Required work ▸
After locating the line that contains "Starting binder, 93" in the records below, write out exactly that line and each line after it through the one that contains "Computed backbone of", and nothing else.

Dataset records ▸
>>>>
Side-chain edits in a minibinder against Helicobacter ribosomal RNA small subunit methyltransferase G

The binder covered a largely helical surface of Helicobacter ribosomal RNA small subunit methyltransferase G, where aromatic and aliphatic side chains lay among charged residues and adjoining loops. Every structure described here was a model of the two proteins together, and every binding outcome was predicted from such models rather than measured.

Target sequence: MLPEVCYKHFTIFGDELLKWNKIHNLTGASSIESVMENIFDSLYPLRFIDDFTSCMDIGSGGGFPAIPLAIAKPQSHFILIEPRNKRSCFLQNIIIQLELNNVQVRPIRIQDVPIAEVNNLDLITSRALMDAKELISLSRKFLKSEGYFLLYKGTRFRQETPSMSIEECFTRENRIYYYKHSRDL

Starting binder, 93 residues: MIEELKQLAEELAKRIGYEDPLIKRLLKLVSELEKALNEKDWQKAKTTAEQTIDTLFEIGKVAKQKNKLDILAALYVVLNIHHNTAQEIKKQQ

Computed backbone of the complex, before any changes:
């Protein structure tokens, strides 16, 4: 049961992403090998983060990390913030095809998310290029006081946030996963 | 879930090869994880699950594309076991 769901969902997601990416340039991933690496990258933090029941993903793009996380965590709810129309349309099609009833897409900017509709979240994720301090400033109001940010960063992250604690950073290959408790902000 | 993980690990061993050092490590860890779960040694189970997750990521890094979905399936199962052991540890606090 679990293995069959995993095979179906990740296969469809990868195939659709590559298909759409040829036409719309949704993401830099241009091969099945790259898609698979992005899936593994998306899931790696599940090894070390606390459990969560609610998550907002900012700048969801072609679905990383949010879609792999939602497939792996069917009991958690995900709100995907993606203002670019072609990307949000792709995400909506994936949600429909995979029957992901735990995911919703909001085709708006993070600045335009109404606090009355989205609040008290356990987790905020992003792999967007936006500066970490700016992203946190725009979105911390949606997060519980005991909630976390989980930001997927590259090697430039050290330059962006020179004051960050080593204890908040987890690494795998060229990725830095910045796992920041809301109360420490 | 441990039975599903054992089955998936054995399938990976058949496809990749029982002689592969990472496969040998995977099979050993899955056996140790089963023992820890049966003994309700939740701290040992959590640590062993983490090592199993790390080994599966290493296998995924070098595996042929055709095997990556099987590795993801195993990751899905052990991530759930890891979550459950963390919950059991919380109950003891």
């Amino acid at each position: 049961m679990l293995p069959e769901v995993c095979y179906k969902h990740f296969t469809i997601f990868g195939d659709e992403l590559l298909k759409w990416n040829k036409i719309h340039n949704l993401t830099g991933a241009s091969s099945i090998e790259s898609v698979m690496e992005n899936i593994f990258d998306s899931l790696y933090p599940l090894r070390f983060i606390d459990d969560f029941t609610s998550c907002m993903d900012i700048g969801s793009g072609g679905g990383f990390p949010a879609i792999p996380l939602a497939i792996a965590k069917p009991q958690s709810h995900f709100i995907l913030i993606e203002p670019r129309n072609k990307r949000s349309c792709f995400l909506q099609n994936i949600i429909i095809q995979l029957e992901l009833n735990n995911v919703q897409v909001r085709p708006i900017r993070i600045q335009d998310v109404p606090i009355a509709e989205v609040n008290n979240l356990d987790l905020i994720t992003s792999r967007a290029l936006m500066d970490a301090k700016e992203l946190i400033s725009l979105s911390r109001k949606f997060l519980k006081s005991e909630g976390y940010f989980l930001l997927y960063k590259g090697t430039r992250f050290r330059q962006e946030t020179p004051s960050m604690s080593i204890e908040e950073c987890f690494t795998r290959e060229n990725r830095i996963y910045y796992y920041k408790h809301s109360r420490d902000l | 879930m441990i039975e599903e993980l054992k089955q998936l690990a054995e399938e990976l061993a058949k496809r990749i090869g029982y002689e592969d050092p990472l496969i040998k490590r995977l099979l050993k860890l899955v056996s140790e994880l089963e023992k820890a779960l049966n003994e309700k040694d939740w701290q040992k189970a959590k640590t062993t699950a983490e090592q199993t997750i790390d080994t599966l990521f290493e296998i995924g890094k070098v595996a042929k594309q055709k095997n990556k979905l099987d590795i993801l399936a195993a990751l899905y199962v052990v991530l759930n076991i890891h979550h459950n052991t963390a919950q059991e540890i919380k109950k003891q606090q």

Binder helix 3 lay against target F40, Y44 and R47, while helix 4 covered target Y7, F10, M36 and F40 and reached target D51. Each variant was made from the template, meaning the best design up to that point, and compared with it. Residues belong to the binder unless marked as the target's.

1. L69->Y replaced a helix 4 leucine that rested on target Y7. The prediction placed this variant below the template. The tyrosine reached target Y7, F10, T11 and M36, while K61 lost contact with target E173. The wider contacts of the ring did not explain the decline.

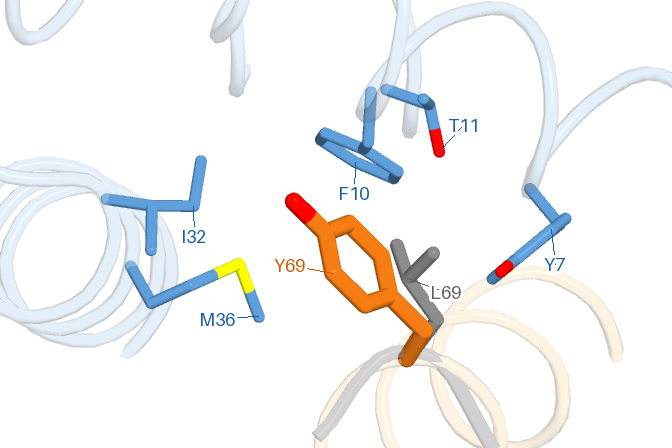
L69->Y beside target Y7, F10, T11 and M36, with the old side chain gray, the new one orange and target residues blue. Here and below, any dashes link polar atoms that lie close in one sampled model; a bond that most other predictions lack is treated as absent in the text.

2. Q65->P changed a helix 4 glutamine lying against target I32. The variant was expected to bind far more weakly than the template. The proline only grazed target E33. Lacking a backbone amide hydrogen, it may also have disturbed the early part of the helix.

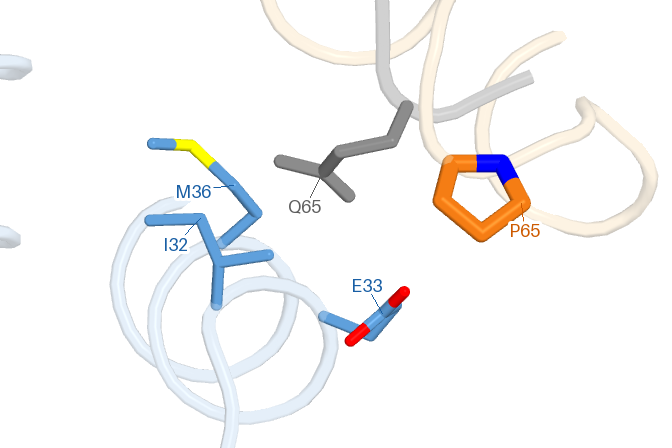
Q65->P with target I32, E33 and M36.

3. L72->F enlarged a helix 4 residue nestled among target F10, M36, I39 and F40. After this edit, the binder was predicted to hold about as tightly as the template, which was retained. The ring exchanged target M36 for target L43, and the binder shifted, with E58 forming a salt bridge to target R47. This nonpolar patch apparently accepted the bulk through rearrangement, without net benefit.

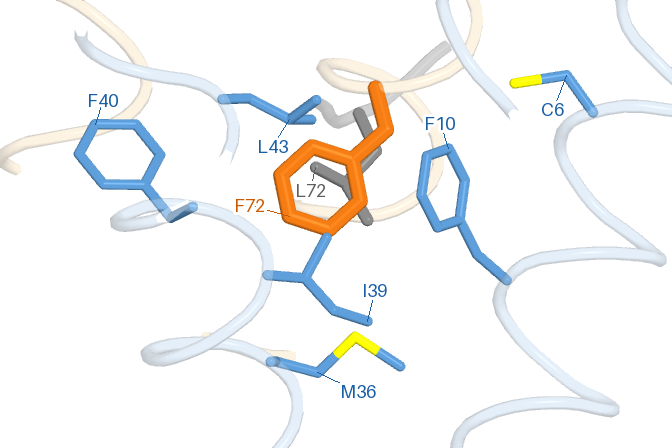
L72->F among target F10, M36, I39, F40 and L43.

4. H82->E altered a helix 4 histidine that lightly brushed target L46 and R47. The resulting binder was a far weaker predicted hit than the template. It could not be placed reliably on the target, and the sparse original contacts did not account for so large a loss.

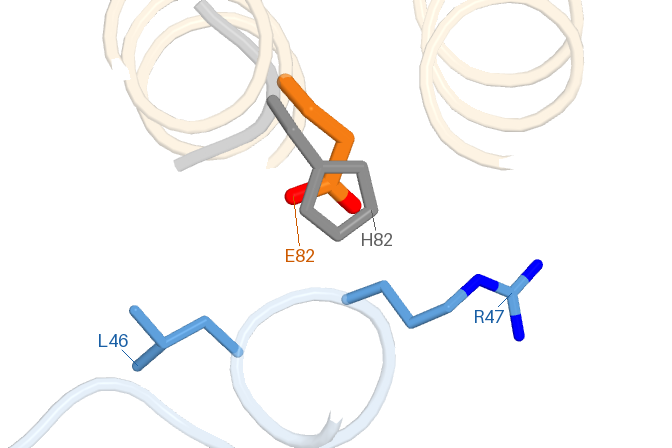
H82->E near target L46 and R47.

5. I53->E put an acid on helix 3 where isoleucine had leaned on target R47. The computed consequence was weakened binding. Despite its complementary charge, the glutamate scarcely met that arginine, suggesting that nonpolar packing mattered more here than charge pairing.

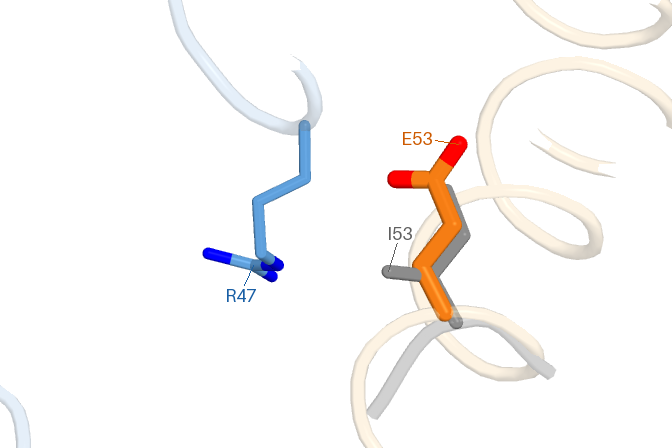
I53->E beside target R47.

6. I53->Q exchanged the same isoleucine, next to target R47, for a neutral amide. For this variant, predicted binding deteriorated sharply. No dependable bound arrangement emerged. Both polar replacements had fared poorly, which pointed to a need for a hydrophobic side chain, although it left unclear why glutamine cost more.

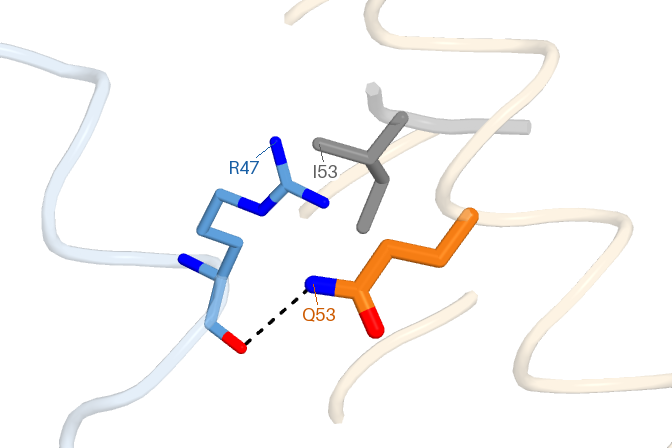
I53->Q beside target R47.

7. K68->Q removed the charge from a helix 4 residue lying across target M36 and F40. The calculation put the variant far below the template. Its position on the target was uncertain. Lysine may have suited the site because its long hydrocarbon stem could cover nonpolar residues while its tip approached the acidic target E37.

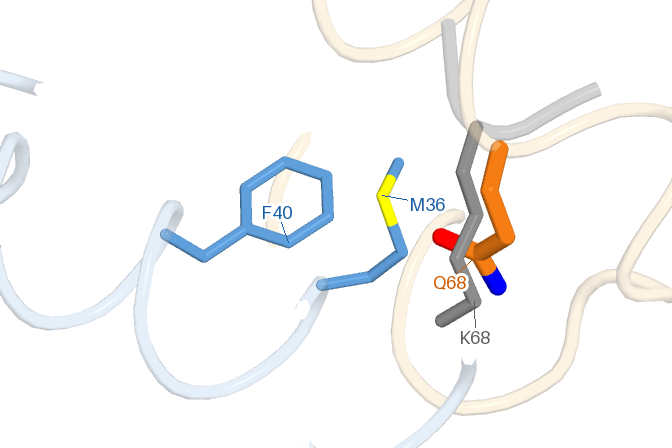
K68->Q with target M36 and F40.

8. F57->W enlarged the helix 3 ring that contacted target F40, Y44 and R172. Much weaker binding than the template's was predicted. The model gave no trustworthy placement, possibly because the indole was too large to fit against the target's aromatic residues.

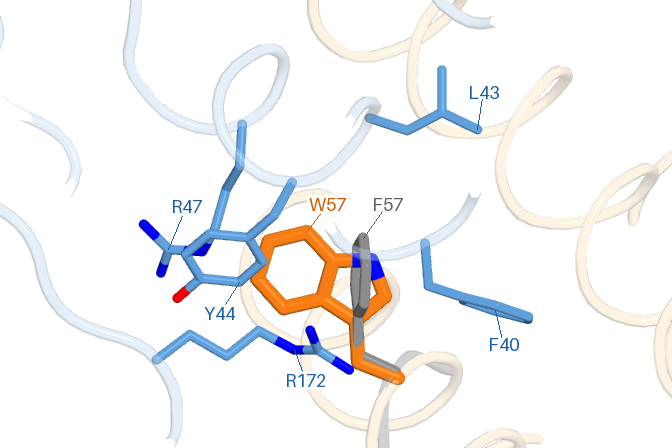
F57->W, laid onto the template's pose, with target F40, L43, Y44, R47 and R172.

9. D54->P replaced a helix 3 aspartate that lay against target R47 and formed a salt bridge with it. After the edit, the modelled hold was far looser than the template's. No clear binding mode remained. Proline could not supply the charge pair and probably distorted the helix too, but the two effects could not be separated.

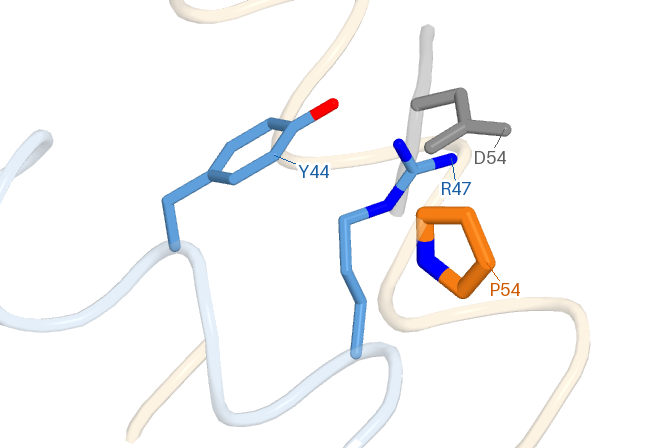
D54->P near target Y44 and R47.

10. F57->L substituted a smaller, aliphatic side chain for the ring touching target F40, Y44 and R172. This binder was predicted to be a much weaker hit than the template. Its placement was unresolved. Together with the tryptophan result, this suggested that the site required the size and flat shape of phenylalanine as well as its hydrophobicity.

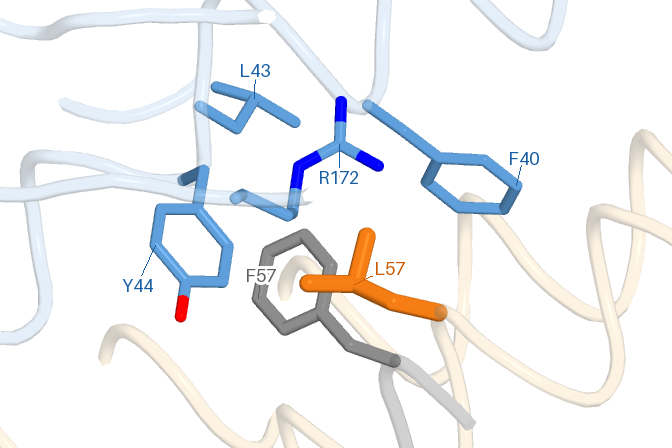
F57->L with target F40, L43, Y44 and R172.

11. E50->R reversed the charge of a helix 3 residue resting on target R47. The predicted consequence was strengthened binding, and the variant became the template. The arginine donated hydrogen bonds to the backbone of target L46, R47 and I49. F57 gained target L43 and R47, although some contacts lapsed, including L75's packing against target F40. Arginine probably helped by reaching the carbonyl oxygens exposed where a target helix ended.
<<<<
Output for this exercise ▸
Starting binder, 93 residues: MIEELKQLAEELAKRIGYEDPLIKRLLKLVSELEKALNEKDWQKAKTTAEQTIDTLFEIGKVAKQKNKLDILAALYVVLNIHHNTAQEIKKQQ

Computed backbone of the complex, before any changes:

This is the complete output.